> PROBLEM STATEMENT:
Every line from the one with "Leucine 20 to glutamate" to the one with "The target was", including those two, is to be copied exactly; all other lines of the entries below are left out.

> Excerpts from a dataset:
#####

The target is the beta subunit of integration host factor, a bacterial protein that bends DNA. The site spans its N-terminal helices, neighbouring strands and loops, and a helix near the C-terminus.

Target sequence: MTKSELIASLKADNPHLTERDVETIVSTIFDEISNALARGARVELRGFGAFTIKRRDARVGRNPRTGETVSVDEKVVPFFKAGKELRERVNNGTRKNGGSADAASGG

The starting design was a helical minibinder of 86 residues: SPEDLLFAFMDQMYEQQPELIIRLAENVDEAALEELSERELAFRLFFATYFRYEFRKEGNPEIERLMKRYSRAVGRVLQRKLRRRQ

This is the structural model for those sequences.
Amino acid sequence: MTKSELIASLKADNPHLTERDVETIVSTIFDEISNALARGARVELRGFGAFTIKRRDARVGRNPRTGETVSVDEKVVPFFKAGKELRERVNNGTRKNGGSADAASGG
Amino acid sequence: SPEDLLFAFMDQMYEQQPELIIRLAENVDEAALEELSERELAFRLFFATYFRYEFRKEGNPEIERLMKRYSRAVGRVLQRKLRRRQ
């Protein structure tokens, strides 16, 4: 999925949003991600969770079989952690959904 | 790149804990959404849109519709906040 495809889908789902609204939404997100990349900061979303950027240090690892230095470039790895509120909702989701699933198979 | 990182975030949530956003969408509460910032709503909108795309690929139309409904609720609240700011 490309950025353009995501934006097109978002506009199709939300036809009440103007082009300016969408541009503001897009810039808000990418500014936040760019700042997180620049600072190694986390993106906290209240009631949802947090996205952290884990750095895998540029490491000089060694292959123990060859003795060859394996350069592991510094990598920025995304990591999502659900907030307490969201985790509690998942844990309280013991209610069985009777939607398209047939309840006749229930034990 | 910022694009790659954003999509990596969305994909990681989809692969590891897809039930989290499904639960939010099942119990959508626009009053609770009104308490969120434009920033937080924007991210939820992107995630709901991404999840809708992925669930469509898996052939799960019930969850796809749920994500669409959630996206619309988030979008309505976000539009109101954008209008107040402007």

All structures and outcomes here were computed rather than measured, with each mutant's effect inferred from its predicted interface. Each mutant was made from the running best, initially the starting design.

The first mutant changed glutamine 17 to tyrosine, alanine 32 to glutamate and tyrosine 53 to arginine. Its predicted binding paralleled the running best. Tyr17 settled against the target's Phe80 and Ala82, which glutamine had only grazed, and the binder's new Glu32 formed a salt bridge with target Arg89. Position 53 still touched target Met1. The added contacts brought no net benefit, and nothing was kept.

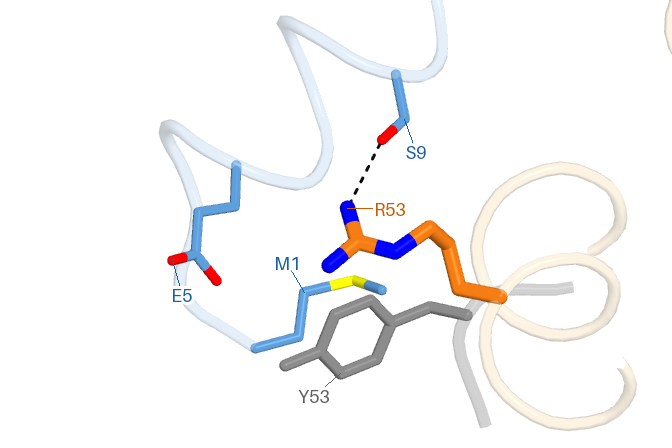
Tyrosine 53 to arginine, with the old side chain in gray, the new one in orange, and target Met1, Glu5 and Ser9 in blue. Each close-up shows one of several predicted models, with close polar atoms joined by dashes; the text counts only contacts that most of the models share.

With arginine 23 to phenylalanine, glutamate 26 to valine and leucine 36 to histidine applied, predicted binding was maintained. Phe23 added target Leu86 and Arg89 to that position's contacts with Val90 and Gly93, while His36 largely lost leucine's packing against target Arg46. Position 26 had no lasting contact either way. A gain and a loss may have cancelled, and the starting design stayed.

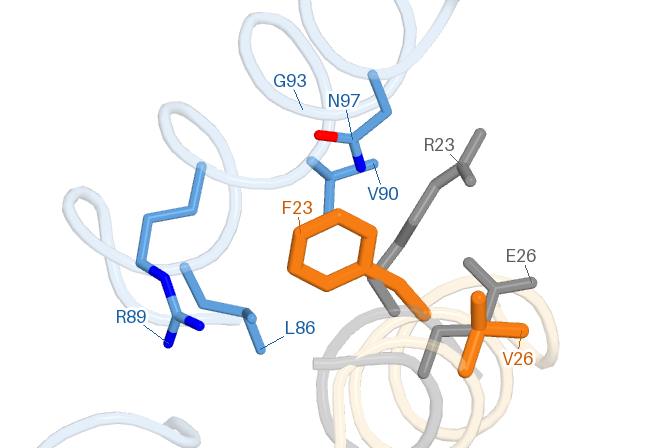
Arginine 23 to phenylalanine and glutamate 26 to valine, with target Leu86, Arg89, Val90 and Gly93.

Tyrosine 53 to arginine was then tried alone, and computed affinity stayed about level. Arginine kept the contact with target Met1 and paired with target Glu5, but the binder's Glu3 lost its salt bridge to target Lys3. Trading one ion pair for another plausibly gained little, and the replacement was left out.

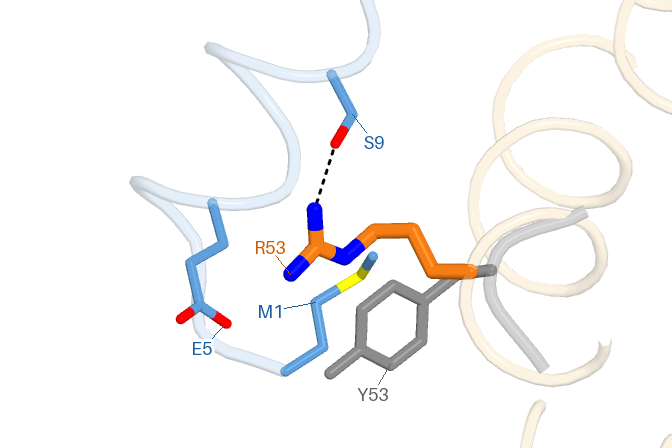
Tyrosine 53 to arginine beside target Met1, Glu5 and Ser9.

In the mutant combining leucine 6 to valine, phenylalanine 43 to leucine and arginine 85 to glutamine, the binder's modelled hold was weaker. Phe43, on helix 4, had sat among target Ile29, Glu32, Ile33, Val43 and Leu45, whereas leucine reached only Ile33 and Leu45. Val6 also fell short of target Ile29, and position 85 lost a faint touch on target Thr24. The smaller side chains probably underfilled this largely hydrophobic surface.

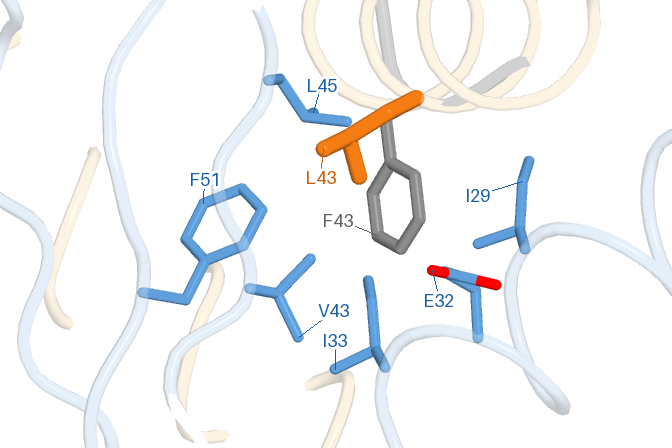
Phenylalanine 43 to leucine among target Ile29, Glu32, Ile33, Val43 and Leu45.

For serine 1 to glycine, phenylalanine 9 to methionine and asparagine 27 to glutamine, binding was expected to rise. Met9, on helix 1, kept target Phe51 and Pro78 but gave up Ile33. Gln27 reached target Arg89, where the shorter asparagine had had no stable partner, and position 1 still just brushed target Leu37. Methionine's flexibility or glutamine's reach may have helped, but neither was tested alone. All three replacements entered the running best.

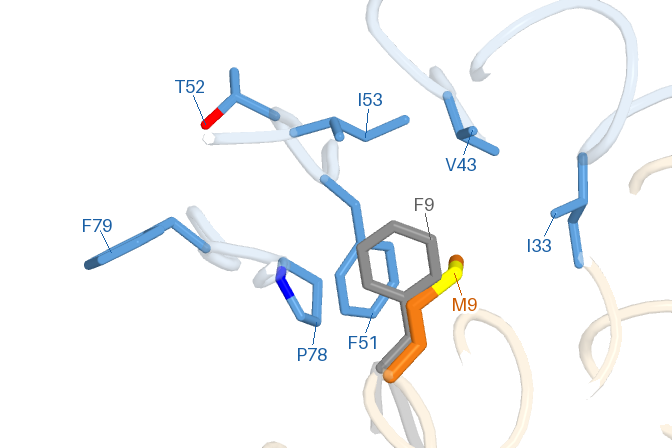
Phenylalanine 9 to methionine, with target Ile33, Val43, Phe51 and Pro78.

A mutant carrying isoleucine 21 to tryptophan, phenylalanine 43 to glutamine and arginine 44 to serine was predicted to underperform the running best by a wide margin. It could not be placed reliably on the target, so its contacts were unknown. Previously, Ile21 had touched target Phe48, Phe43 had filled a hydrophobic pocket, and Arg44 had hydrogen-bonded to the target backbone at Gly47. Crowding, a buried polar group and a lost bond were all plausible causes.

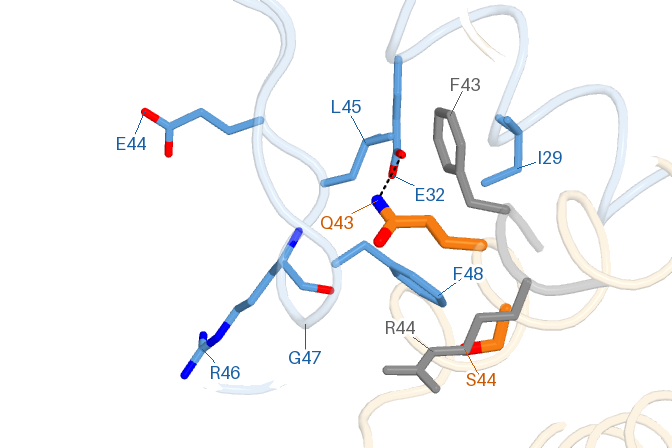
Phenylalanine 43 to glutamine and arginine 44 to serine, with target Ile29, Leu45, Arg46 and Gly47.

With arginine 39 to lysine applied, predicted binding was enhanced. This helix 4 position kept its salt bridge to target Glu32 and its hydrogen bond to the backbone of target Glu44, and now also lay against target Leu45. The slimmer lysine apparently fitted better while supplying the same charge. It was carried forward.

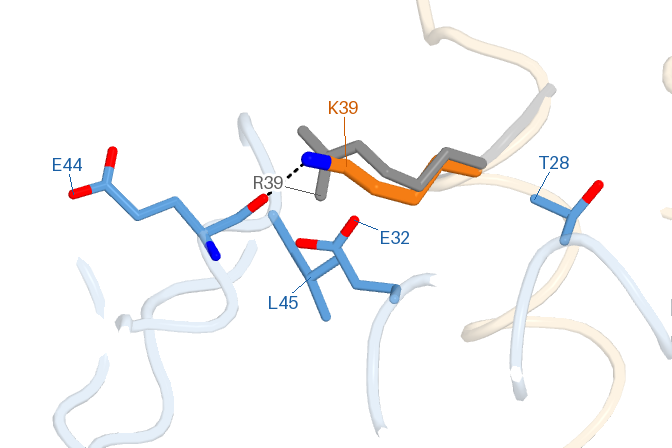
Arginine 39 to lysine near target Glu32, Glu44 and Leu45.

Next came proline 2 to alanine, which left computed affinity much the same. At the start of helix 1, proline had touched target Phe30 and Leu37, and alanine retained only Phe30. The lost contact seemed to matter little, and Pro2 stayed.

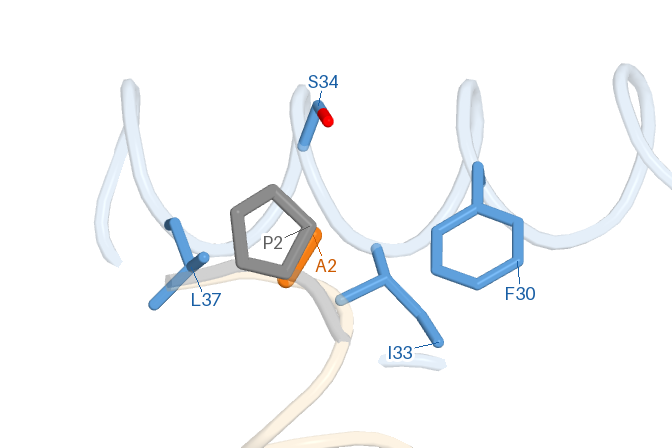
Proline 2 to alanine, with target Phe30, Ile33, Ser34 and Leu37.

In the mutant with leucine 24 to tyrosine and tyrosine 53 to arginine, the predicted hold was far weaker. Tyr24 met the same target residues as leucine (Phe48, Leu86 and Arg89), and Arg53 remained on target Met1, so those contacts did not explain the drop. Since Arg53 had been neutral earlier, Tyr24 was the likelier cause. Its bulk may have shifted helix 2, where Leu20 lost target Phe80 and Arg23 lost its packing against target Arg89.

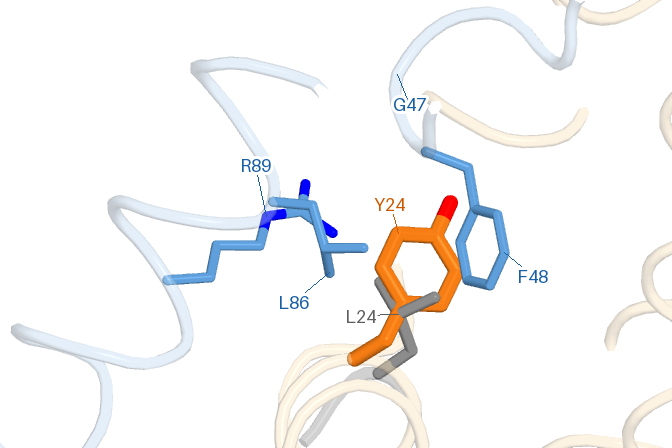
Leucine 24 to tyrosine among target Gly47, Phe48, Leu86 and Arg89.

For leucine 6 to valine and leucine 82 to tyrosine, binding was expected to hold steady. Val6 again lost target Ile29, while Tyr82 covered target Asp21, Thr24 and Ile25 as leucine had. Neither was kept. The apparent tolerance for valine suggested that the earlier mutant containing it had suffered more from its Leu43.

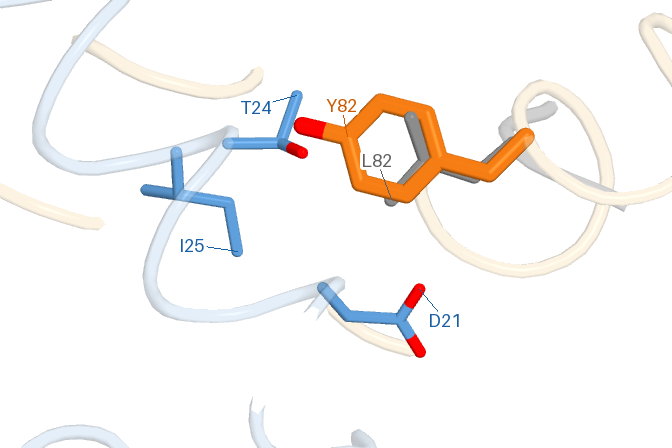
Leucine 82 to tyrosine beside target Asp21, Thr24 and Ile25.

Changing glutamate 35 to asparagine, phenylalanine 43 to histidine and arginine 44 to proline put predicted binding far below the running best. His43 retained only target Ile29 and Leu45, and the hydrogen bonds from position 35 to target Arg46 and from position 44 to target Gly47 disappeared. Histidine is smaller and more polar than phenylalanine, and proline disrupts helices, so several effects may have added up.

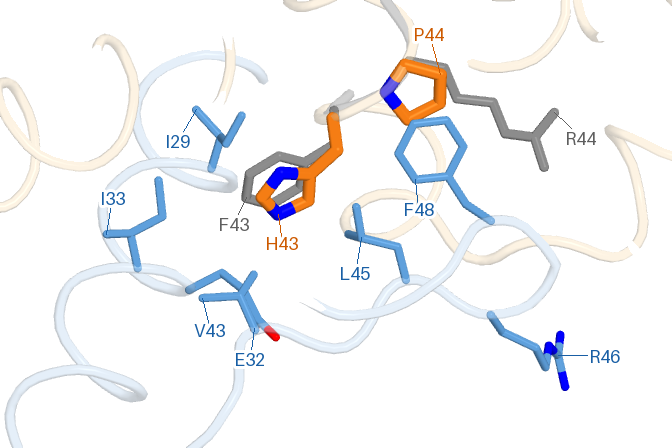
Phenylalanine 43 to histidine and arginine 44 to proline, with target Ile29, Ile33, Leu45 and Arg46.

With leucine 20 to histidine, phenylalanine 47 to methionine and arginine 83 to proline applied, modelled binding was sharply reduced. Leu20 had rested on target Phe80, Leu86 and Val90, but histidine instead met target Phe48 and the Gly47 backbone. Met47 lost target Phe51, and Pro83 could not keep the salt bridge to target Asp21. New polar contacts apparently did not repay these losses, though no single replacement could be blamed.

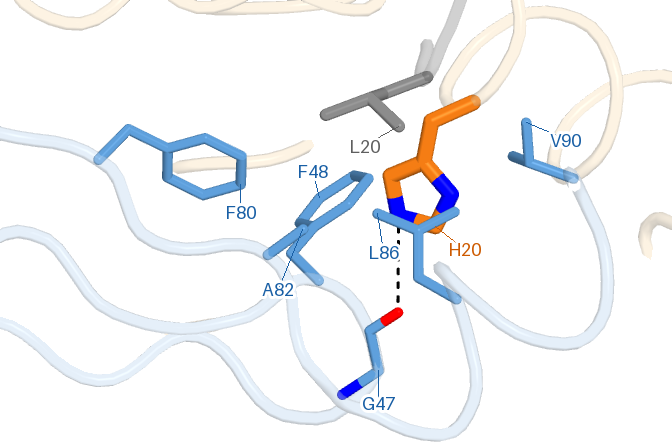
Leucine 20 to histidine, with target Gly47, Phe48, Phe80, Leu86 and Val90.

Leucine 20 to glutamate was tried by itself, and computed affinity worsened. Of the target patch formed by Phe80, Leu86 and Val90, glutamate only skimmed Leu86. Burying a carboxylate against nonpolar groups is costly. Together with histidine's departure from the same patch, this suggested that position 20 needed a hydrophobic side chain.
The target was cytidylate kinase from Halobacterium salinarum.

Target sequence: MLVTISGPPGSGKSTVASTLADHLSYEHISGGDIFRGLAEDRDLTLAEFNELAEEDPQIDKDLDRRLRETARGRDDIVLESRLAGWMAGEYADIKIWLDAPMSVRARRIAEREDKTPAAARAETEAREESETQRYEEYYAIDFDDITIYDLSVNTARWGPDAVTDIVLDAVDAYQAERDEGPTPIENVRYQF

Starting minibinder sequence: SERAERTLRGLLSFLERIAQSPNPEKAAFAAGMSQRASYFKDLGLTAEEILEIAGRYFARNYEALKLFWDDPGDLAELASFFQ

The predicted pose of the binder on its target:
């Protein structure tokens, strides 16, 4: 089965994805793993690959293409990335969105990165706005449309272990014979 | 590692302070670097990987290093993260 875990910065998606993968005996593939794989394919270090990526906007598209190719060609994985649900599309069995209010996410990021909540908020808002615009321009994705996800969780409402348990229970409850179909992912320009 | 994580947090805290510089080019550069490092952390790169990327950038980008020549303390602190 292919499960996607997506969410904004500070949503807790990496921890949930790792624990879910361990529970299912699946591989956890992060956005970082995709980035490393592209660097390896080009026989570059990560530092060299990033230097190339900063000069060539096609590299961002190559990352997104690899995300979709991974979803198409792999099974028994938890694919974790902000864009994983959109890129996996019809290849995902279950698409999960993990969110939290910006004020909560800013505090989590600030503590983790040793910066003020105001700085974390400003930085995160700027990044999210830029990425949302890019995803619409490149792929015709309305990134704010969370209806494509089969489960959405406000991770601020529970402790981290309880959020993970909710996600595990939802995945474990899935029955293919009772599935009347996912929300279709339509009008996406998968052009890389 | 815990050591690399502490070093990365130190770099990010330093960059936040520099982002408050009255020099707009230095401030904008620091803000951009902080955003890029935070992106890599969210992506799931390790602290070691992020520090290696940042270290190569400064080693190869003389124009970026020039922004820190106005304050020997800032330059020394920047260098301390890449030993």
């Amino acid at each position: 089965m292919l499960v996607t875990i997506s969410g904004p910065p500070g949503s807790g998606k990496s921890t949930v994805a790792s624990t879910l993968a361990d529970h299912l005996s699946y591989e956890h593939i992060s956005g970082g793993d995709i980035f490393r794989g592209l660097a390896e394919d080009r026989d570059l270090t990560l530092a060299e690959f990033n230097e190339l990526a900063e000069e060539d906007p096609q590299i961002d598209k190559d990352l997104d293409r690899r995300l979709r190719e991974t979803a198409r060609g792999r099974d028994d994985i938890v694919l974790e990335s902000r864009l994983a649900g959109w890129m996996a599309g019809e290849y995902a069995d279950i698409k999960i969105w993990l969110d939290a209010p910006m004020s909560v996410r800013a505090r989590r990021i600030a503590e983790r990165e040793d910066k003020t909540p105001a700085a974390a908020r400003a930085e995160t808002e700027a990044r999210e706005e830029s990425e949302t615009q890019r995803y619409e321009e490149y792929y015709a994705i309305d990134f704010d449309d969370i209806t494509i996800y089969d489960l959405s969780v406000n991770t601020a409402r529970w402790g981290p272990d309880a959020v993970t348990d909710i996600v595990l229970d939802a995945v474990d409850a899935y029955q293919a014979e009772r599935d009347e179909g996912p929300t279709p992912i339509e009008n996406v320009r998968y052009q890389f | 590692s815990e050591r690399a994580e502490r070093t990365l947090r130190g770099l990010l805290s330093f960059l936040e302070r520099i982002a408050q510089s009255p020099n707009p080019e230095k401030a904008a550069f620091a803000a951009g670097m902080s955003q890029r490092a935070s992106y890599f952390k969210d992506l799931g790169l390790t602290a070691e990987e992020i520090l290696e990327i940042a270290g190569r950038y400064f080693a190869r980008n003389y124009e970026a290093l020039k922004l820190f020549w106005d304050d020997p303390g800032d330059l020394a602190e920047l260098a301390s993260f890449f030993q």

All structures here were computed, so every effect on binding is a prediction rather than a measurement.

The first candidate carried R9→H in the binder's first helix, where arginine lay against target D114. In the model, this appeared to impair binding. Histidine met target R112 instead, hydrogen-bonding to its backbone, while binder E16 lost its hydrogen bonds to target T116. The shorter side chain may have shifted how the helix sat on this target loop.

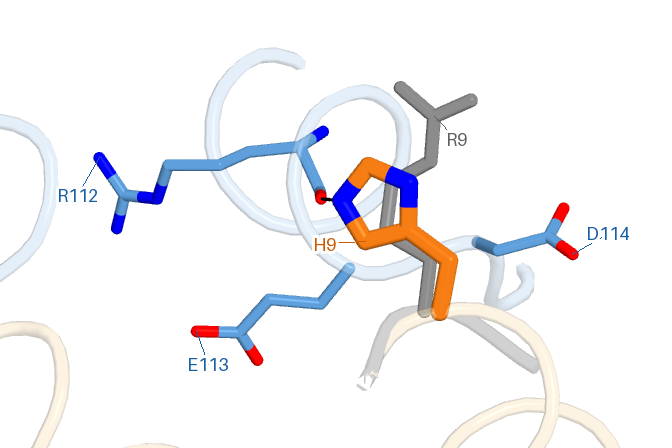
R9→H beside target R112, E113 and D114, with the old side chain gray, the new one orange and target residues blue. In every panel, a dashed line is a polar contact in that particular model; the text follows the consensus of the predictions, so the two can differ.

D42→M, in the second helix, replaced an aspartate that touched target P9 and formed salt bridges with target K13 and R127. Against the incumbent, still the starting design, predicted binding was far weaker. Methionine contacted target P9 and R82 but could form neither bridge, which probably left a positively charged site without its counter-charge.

#####

> RESPONSE TO THE TASK:
Leucine 20 to glutamate was tried by itself, and computed affinity worsened. Of the target patch formed by Phe80, Leu86 and Val90, glutamate only skimmed Leu86. Burying a carboxylate against nonpolar groups is costly. Together with histidine's departure from the same patch, this suggested that position 20 needed a hydrophobic side chain.
The target was cytidylate kinase from Halobacterium salinarum.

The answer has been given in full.